┌─ EXERCISE DATA
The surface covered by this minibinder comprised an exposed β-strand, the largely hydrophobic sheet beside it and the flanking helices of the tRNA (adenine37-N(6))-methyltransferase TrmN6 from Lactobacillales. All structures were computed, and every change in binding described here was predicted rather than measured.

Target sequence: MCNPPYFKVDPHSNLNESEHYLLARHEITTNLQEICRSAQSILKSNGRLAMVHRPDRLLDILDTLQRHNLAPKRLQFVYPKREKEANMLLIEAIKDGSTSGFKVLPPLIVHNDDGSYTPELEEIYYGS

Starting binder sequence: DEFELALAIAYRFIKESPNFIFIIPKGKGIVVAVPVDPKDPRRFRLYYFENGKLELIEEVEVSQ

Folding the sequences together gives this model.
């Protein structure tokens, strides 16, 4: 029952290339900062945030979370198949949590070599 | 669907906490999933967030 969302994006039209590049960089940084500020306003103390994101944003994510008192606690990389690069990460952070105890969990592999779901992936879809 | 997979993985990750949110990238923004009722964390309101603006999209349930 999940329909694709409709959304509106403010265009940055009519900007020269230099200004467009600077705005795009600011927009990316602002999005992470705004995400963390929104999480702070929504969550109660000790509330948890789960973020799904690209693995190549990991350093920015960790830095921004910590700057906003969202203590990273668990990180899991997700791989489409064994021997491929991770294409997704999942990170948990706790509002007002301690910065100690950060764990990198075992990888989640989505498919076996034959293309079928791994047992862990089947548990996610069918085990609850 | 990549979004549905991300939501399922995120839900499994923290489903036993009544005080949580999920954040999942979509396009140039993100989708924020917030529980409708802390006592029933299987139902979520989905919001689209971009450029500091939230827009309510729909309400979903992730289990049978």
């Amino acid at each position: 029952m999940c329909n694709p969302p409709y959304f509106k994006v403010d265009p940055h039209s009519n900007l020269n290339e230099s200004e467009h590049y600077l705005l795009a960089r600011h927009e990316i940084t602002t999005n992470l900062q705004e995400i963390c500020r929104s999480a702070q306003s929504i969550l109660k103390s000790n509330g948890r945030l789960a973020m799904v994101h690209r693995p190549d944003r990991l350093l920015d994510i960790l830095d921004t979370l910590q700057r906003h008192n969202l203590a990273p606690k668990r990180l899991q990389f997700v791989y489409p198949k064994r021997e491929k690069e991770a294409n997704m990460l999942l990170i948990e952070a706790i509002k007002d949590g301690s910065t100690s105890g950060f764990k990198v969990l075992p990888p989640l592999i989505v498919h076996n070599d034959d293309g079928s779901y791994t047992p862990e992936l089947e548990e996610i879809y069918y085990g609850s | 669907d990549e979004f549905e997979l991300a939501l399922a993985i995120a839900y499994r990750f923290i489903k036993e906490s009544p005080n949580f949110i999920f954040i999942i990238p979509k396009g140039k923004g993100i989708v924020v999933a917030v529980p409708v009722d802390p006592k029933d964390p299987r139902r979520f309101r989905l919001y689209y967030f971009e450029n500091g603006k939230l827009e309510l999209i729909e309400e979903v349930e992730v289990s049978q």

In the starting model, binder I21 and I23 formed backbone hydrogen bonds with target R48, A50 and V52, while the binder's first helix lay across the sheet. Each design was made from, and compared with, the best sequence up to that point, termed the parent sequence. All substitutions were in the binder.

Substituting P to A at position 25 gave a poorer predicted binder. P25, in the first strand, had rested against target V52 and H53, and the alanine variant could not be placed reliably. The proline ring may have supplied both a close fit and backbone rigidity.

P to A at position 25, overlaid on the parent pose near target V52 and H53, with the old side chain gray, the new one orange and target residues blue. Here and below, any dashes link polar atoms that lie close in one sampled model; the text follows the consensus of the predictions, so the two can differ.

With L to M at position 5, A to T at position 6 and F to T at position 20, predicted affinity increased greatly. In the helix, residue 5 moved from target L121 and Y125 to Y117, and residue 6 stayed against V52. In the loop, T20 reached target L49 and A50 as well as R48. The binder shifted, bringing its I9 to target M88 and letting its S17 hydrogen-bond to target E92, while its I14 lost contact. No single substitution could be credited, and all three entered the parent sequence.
└─
┌─ EXERCISE DATA
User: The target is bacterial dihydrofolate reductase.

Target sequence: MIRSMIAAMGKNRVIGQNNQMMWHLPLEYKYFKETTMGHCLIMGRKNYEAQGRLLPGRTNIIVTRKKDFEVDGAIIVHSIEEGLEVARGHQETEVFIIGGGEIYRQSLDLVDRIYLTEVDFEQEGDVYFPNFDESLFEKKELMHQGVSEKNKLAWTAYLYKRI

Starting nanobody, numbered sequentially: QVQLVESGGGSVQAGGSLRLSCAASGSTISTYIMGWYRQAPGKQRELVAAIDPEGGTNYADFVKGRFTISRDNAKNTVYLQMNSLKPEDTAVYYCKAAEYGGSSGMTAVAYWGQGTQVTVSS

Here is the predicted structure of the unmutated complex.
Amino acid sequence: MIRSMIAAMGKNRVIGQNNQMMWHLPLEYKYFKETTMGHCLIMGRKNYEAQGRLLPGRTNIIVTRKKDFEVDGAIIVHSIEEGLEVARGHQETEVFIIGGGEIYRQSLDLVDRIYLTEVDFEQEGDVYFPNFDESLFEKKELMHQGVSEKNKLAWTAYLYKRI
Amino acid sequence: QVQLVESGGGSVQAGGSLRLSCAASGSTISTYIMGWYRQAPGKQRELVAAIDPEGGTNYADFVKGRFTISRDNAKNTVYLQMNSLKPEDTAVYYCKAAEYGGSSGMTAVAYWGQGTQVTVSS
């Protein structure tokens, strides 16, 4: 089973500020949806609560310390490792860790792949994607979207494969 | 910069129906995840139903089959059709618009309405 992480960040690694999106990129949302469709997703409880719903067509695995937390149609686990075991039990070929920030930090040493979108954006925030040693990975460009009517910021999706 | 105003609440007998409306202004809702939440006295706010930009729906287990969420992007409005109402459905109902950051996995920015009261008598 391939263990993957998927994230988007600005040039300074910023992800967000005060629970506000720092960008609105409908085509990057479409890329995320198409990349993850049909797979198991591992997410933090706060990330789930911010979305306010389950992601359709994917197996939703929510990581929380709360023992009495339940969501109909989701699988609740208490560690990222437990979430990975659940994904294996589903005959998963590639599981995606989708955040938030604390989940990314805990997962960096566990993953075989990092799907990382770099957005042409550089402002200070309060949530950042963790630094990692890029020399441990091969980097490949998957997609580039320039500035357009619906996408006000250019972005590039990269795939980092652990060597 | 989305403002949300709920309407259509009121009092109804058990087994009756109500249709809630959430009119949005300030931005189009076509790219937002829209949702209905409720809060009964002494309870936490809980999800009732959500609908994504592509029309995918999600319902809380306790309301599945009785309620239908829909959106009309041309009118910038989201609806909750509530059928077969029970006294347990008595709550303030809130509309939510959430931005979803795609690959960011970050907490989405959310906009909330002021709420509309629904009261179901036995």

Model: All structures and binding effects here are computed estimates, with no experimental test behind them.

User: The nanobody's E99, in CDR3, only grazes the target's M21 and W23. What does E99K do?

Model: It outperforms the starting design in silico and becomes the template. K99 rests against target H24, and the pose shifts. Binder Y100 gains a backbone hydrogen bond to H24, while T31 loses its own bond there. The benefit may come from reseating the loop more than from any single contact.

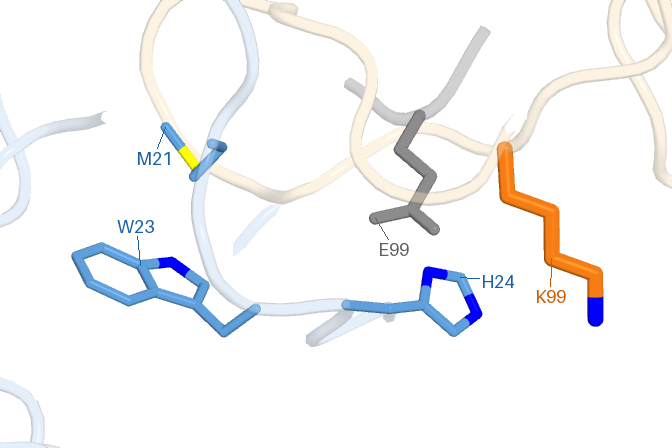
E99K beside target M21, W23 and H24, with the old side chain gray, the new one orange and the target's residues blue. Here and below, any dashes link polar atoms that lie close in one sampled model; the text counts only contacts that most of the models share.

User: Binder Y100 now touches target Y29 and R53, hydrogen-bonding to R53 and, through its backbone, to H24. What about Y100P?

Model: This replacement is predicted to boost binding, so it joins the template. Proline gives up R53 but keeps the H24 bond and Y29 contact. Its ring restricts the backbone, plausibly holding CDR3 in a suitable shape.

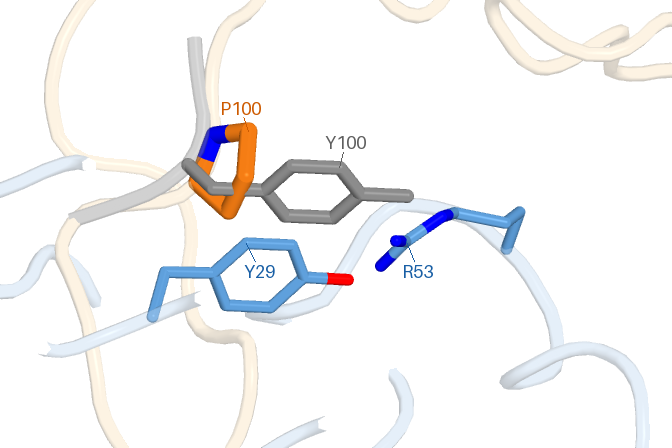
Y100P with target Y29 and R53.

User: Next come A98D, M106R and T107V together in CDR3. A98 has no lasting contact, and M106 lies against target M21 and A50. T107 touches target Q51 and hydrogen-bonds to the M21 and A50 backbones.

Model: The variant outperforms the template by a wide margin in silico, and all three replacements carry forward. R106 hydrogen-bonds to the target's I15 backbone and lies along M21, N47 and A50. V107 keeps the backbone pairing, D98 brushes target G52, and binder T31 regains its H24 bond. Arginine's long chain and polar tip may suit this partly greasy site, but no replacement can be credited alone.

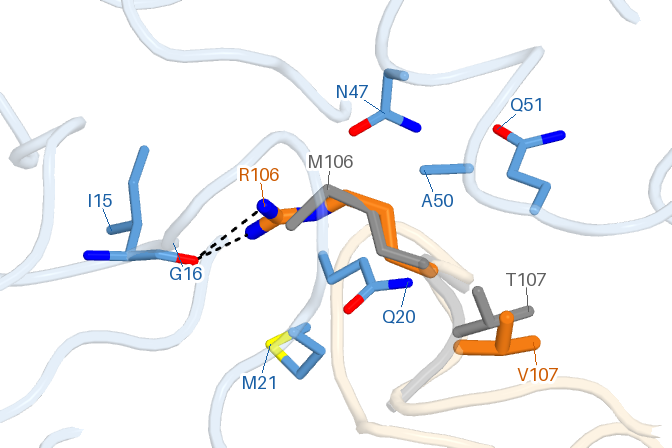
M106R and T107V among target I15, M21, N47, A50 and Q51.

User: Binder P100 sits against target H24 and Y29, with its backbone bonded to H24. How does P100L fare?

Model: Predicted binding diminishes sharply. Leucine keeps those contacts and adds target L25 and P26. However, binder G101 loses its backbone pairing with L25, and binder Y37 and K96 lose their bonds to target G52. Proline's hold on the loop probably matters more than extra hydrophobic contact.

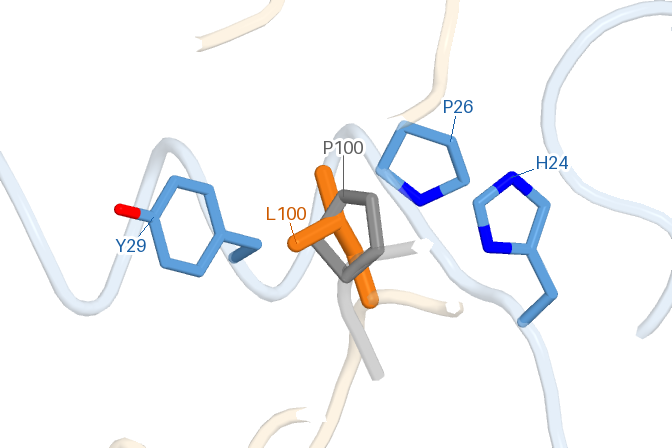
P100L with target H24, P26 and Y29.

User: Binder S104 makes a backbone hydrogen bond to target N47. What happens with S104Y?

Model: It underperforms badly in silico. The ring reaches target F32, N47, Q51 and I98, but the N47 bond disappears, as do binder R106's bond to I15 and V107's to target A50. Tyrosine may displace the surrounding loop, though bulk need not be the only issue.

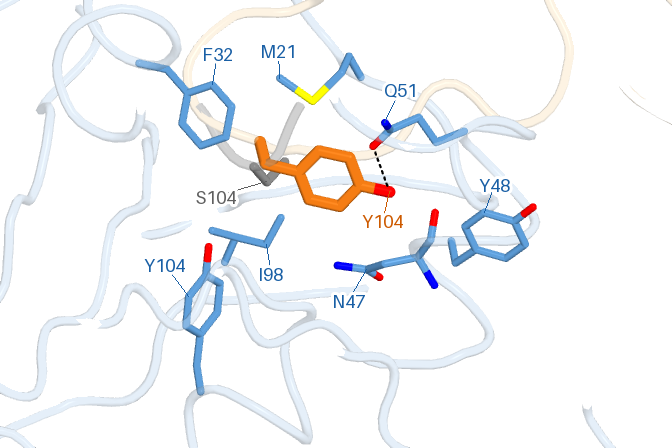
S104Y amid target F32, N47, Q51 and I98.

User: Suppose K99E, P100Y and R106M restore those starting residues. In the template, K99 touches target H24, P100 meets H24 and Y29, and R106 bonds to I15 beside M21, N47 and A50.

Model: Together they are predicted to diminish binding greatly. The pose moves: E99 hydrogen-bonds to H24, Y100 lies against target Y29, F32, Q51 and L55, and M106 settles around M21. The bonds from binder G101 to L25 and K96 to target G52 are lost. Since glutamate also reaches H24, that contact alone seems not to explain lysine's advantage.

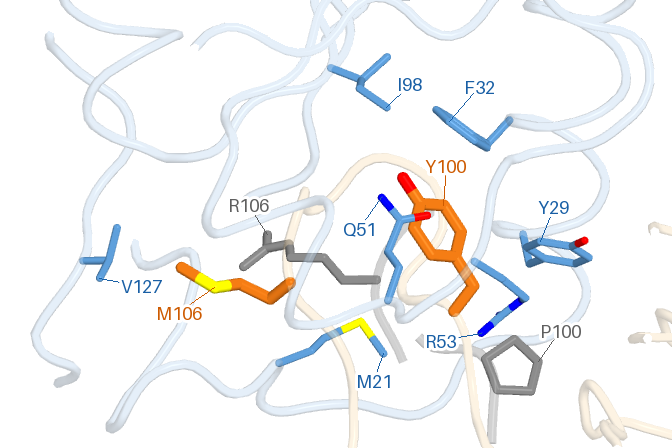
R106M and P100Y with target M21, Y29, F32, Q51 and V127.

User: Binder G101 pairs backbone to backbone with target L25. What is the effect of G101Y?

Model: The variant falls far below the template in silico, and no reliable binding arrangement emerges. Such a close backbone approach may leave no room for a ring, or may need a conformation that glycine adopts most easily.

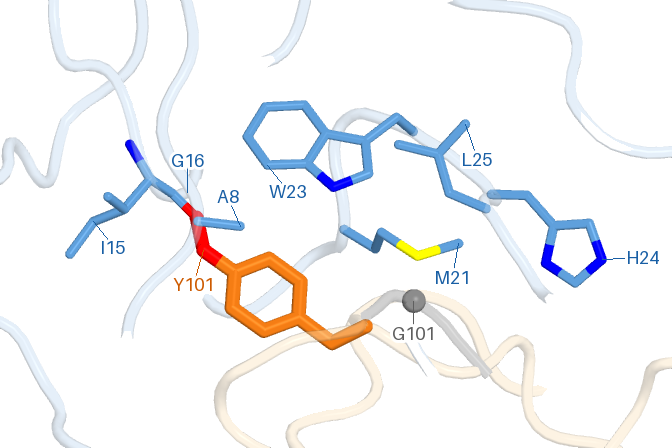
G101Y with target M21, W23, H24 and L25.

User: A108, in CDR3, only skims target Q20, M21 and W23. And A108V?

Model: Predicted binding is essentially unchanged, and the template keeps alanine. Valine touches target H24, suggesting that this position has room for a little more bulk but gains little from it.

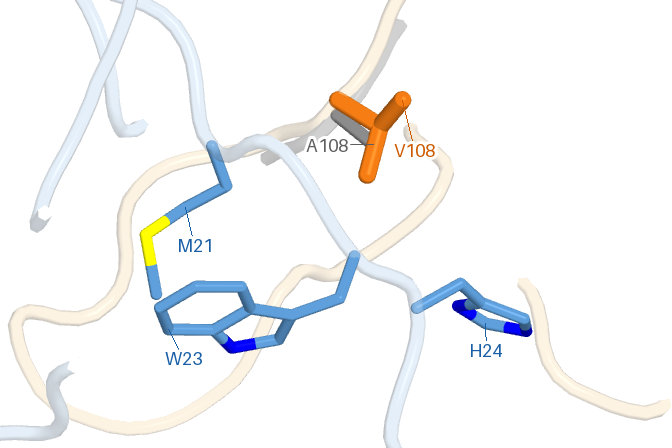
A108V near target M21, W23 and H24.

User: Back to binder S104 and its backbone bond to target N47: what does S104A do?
└─
WHAT YOU NEED TO DO: Every line containing the string "gives" should be pulled from the listing and copied.

EXERCISE SOLUTION:
Folding the sequences together gives this model.
Model: This replacement is predicted to boost binding, so it joins the template. Proline gives up R53 but keeps the H24 bond and Y29 contact. Its ring restricts the backbone, plausibly holding CDR3 in a suitable shape.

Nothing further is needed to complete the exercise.